→ YOUR ASSIGNMENT
Retype the line with "Binder residues N33, Y35, N52, D57" exactly. Then retype every line after it through the end of the entries below, and nothing more, leaving out pictures.

(Entries taken from a collection)

= = = = =

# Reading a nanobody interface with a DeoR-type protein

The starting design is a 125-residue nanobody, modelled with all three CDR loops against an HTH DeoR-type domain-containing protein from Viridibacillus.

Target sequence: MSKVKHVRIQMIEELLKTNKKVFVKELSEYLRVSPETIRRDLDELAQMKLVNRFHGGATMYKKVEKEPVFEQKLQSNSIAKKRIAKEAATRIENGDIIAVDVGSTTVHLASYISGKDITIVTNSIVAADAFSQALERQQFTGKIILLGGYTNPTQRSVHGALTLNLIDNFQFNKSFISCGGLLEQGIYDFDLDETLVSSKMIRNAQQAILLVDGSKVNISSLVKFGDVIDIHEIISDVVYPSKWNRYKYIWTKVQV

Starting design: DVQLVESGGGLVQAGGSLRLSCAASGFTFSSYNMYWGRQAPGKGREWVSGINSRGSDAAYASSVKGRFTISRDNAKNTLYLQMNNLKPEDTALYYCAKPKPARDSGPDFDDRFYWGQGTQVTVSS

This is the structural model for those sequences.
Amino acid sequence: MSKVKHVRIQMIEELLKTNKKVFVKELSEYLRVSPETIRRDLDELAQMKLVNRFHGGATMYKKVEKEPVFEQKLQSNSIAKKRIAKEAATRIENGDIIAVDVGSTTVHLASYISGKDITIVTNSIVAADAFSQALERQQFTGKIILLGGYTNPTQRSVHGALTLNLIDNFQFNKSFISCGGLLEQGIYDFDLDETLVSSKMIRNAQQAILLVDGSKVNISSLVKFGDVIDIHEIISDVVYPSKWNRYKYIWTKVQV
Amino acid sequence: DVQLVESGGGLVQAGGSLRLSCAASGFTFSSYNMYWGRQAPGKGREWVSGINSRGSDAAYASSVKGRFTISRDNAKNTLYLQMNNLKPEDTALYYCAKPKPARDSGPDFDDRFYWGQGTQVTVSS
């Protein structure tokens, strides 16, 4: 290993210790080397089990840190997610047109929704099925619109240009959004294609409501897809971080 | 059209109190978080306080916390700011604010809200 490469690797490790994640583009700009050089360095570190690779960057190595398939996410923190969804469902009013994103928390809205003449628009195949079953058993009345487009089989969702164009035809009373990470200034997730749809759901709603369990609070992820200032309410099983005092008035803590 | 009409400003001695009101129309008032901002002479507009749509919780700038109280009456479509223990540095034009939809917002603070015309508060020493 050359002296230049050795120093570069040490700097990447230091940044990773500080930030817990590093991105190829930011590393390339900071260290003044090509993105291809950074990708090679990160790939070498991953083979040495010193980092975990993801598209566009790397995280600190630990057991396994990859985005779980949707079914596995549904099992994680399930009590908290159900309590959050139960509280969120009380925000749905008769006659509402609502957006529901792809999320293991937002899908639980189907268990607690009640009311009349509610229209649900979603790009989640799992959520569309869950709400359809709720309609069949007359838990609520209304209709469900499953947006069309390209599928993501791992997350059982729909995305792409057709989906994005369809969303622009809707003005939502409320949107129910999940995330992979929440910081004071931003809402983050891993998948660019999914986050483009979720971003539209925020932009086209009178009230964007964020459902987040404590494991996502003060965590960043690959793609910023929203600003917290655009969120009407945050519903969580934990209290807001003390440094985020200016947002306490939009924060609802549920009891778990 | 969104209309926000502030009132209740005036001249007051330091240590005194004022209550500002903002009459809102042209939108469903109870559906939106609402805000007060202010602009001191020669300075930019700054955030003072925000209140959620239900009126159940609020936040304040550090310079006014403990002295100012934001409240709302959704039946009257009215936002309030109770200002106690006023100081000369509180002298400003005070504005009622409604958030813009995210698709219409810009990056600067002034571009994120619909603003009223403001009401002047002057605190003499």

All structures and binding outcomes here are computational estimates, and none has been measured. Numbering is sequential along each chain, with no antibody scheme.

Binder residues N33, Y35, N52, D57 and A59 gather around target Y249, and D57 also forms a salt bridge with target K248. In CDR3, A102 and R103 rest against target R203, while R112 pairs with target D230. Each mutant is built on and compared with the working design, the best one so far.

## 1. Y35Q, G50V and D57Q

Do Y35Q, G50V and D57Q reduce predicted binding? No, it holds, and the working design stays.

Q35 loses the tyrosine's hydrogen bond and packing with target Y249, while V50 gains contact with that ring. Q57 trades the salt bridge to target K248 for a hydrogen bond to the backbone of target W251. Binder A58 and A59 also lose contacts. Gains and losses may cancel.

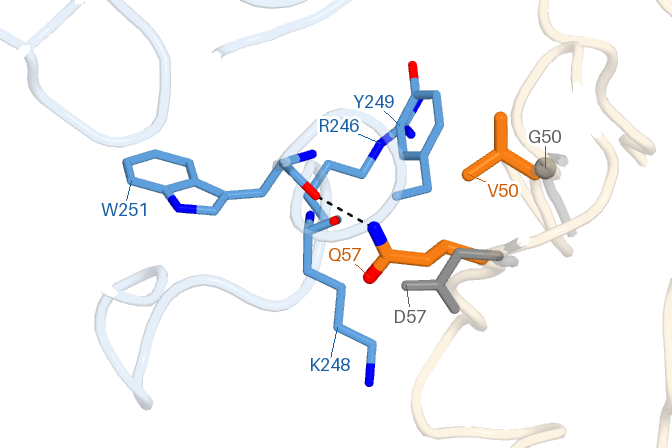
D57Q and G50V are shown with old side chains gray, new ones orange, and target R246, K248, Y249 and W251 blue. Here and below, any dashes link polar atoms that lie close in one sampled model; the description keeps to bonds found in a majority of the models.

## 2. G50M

= = = = =

→ EXPECTED ANSWER
Binder residues N33, Y35, N52, D57 and A59 gather around target Y249, and D57 also forms a salt bridge with target K248. In CDR3, A102 and R103 rest against target R203, while R112 pairs with target D230. Each mutant is built on and compared with the working design, the best one so far.

## 1. Y35Q, G50V and D57Q

Do Y35Q, G50V and D57Q reduce predicted binding? No, it holds, and the working design stays.

Q35 loses the tyrosine's hydrogen bond and packing with target Y249, while V50 gains contact with that ring. Q57 trades the salt bridge to target K248 for a hydrogen bond to the backbone of target W251. Binder A58 and A59 also lose contacts. Gains and losses may cancel.

D57Q and G50V are shown with old side chains gray, new ones orange, and target R246, K248, Y249 and W251 blue. Here and below, any dashes link polar atoms that lie close in one sampled model; the description keeps to bonds found in a majority of the models.

## 2. G50M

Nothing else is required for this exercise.